In the final lecture, she looks to the future — one where women's skills are depended upon and their abilities are recognized.
"This is our time. This is our hour," Armstrong said.
Many challenges need to be addressed, even with sexual harassment getting in the way, and there's going to be pushback from those who fear change.
But this shift in power as we move forward relies on men and women walking together, says Armstrong.
Women all over the world are demanding a better, more equitable place beside men — and they need men to stand by their side.
That's the final message of Power Shift: The Longest Revolution.
The CBC Massey Lectures is a partnership between CBC, House of Anansi Press and Massey College in the University of Toronto.
The lectures are named in honour of Vincent Massey, the first Canadian-born Governor General of Canada.
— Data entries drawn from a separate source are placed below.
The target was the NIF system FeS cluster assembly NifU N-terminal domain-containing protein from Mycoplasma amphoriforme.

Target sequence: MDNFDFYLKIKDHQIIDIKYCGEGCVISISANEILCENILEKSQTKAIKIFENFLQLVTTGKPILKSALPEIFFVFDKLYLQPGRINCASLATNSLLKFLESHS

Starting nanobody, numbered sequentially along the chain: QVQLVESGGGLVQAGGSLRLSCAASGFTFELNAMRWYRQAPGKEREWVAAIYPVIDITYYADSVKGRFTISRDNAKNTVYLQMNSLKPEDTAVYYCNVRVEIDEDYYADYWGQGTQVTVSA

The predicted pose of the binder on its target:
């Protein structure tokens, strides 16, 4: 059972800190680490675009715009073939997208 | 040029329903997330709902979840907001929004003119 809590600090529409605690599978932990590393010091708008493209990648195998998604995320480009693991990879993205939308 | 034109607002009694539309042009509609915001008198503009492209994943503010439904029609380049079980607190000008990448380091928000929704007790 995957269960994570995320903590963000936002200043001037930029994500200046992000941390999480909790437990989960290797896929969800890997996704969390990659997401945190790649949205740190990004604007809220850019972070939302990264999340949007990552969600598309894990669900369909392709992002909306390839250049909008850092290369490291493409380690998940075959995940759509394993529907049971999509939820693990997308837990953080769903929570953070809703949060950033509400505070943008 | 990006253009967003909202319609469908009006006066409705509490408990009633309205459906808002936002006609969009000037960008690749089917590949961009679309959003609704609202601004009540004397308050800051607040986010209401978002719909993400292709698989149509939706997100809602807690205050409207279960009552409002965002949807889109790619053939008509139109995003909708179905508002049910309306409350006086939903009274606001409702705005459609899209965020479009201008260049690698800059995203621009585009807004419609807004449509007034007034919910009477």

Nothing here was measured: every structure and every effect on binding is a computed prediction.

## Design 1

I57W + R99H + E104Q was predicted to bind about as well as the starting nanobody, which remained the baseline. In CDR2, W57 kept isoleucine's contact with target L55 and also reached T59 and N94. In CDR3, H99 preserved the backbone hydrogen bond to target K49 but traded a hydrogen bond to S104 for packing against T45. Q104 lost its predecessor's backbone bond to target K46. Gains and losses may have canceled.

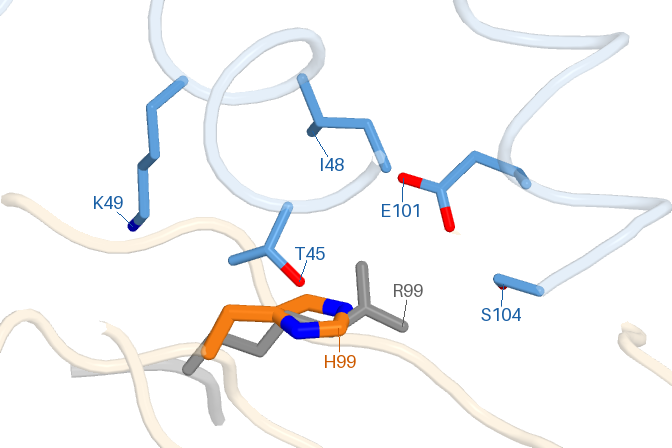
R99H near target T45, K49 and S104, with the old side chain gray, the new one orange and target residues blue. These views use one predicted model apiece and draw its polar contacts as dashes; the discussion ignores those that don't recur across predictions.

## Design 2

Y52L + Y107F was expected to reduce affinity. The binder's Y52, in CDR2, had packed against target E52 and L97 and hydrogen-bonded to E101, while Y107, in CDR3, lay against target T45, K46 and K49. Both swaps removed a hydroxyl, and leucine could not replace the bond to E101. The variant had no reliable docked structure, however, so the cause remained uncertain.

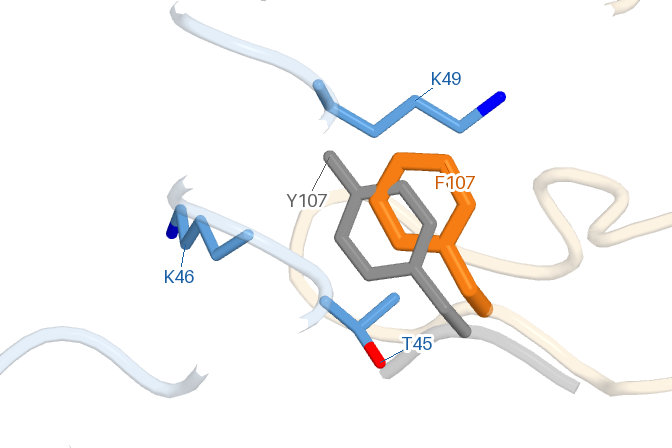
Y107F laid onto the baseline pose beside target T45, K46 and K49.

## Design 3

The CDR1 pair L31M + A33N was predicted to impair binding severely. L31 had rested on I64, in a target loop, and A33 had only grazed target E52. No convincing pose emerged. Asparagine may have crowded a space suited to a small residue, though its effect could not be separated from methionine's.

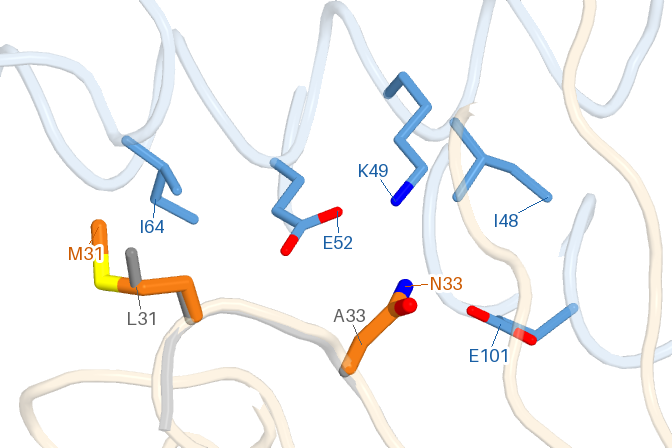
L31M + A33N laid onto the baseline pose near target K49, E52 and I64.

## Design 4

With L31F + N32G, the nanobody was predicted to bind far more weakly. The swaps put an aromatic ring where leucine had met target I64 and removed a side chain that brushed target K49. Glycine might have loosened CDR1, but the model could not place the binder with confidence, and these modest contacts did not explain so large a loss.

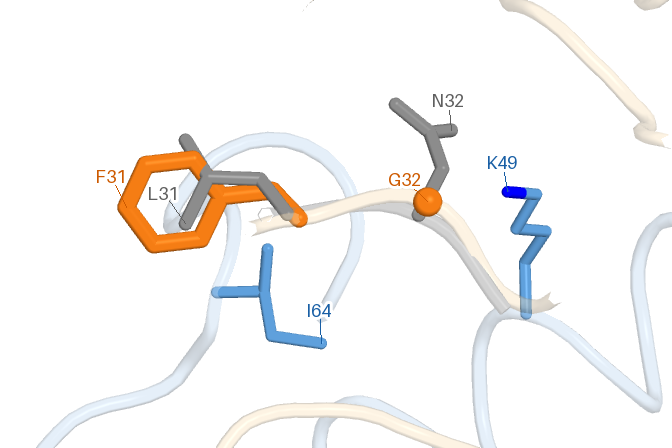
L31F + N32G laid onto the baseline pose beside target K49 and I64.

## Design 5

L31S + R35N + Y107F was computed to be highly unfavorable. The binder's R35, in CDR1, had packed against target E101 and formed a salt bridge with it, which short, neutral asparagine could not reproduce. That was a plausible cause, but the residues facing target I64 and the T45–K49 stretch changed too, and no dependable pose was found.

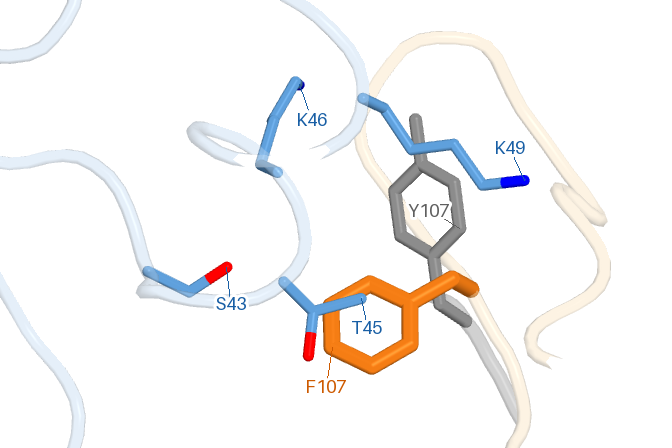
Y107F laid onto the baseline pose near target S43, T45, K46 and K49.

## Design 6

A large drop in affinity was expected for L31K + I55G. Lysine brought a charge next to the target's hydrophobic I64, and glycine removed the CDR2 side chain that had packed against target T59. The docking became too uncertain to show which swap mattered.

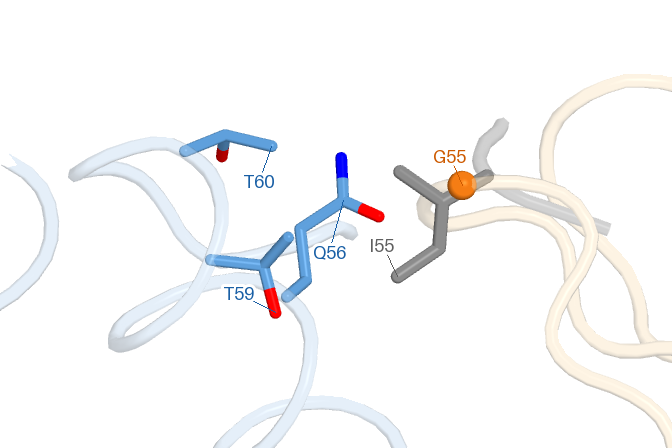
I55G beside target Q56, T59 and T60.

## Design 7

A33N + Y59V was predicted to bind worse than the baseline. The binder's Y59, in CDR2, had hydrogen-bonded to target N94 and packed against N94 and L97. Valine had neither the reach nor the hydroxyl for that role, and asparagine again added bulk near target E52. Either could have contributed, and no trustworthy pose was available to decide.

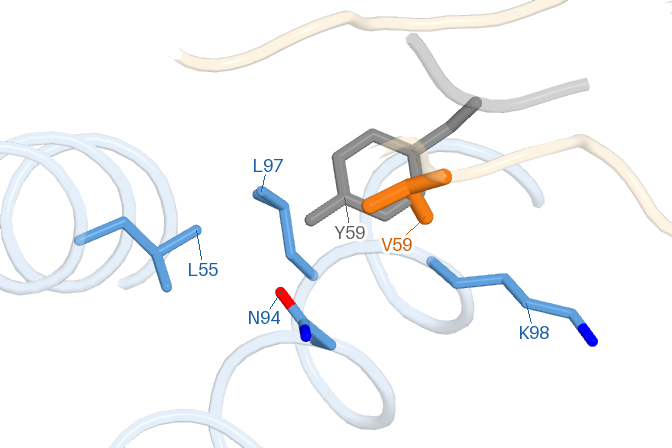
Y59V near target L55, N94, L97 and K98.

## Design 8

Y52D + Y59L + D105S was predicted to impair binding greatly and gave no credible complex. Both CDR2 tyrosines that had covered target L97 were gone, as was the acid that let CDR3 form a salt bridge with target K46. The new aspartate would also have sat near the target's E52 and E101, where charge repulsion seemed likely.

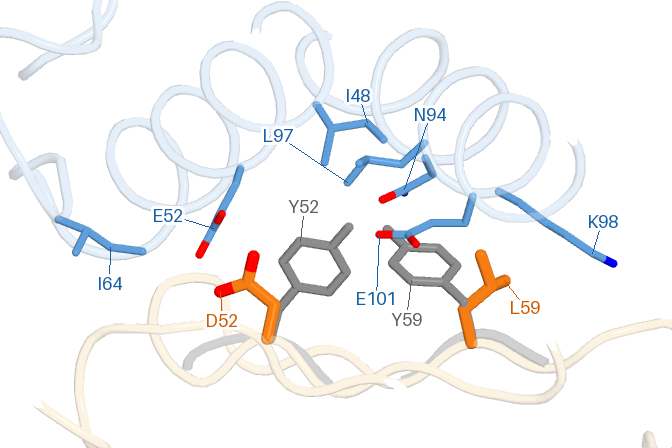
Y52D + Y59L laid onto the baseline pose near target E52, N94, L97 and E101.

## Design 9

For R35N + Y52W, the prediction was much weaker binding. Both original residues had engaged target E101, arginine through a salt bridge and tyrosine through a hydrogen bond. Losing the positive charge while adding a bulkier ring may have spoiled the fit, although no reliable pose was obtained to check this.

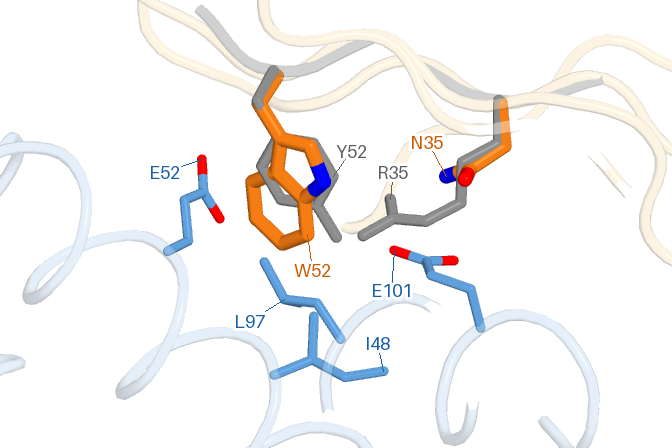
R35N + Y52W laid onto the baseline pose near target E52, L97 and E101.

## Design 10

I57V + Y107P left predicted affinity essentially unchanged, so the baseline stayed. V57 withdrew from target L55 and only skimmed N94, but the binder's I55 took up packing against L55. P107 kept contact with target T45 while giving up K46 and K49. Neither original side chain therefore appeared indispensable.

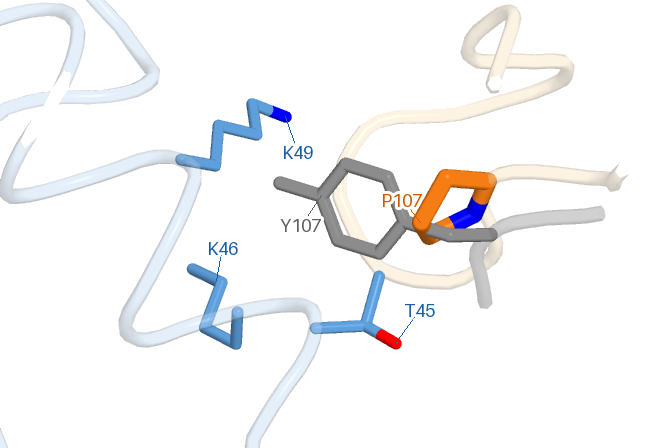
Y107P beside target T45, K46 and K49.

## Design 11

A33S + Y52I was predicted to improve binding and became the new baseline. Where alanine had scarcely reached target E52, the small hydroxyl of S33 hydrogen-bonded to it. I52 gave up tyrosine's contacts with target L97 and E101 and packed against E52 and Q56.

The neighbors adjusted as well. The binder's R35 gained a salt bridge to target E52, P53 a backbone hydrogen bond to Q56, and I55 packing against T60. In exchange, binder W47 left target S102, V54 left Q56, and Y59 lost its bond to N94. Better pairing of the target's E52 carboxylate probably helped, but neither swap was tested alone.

Since their creation by the CBC in 1961, the Massey Lectures have established their place as a Canadian institution and become an annual highlight of our cultural life. The five talks provide a forum on radio where contemporary thinkers can explore important issues of our time.
Former speakers include Martin Luther King Jr., Margaret Atwood and Stephen Lewis. Presently, the lecturers are all Canadian, and the series is recorded on a cross-Canada tour. The book of the Massey Lectures is published by House of Anansi Press.